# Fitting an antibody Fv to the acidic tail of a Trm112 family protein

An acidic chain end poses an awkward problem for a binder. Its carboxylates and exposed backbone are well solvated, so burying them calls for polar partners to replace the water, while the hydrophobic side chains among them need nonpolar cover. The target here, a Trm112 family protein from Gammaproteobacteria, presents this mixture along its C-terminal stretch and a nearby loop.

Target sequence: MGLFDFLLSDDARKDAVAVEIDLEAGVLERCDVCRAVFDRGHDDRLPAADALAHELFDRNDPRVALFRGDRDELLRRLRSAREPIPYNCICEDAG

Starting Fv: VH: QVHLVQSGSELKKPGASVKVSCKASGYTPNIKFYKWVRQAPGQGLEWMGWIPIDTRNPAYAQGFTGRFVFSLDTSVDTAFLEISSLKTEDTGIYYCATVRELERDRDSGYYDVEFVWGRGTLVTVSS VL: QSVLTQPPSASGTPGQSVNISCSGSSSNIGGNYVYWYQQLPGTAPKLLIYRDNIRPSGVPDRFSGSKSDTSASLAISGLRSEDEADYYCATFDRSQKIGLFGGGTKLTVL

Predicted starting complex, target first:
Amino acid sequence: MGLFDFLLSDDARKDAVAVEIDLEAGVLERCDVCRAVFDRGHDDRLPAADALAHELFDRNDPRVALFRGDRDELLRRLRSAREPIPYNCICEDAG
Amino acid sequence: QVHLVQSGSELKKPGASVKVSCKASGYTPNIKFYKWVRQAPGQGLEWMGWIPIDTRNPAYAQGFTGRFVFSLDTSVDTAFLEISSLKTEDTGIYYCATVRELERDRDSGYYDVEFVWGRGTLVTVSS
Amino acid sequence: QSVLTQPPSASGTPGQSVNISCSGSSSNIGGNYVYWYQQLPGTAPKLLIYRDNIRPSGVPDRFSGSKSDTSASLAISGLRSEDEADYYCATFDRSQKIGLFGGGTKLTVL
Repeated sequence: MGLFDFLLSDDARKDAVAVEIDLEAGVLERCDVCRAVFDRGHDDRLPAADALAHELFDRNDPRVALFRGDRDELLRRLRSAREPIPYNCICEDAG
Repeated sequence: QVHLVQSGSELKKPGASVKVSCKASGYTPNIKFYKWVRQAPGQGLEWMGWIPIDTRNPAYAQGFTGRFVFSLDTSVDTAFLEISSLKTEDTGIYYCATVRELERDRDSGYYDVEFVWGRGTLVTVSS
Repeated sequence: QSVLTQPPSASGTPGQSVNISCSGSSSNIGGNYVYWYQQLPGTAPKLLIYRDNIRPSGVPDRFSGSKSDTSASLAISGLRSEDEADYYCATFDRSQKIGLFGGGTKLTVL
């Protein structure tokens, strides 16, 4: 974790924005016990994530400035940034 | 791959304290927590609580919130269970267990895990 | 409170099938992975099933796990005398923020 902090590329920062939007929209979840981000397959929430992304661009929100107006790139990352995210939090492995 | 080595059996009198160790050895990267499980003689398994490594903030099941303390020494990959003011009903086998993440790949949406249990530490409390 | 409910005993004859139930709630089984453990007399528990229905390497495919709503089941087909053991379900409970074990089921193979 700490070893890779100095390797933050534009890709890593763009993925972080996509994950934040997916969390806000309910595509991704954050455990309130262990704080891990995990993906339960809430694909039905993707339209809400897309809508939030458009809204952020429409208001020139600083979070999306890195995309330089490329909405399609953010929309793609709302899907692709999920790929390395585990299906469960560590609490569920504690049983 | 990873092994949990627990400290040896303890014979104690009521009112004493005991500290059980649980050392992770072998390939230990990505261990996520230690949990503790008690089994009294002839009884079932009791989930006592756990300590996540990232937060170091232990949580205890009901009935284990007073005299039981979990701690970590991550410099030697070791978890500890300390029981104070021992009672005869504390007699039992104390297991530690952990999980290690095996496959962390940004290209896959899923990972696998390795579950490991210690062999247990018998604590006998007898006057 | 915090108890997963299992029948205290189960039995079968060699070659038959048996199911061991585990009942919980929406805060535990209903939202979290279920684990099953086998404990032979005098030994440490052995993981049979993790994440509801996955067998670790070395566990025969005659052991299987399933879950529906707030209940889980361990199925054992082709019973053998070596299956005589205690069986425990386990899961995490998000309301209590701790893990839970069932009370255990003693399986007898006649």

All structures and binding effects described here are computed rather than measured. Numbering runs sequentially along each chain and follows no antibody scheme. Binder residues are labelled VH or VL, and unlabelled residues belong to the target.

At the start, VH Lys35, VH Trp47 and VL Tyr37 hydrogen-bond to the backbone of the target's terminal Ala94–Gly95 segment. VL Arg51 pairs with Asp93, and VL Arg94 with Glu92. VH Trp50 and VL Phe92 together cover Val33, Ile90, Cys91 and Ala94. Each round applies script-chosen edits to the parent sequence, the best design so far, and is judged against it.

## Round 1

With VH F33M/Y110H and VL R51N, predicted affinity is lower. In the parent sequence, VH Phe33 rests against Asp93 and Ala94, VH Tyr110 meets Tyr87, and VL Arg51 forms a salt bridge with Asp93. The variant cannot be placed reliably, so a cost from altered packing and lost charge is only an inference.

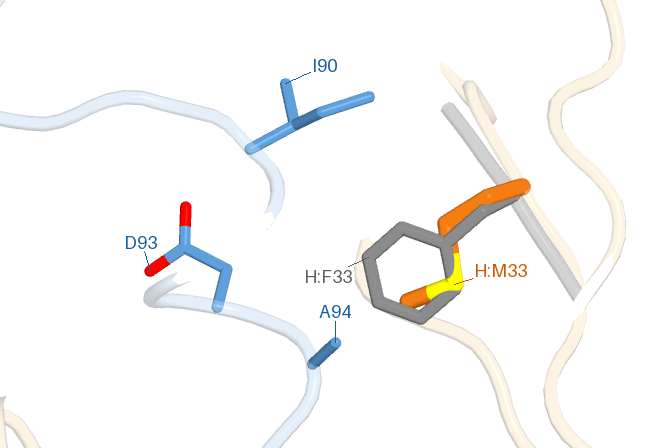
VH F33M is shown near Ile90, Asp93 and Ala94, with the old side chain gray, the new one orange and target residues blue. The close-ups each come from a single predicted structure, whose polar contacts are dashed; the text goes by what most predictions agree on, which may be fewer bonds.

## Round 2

------------------------------------

• EXERCISE PROMPT
Work out how many lines in the entries hold the string "acidic". Your answer should consist solely of that number.

• ANSWER SPACE
2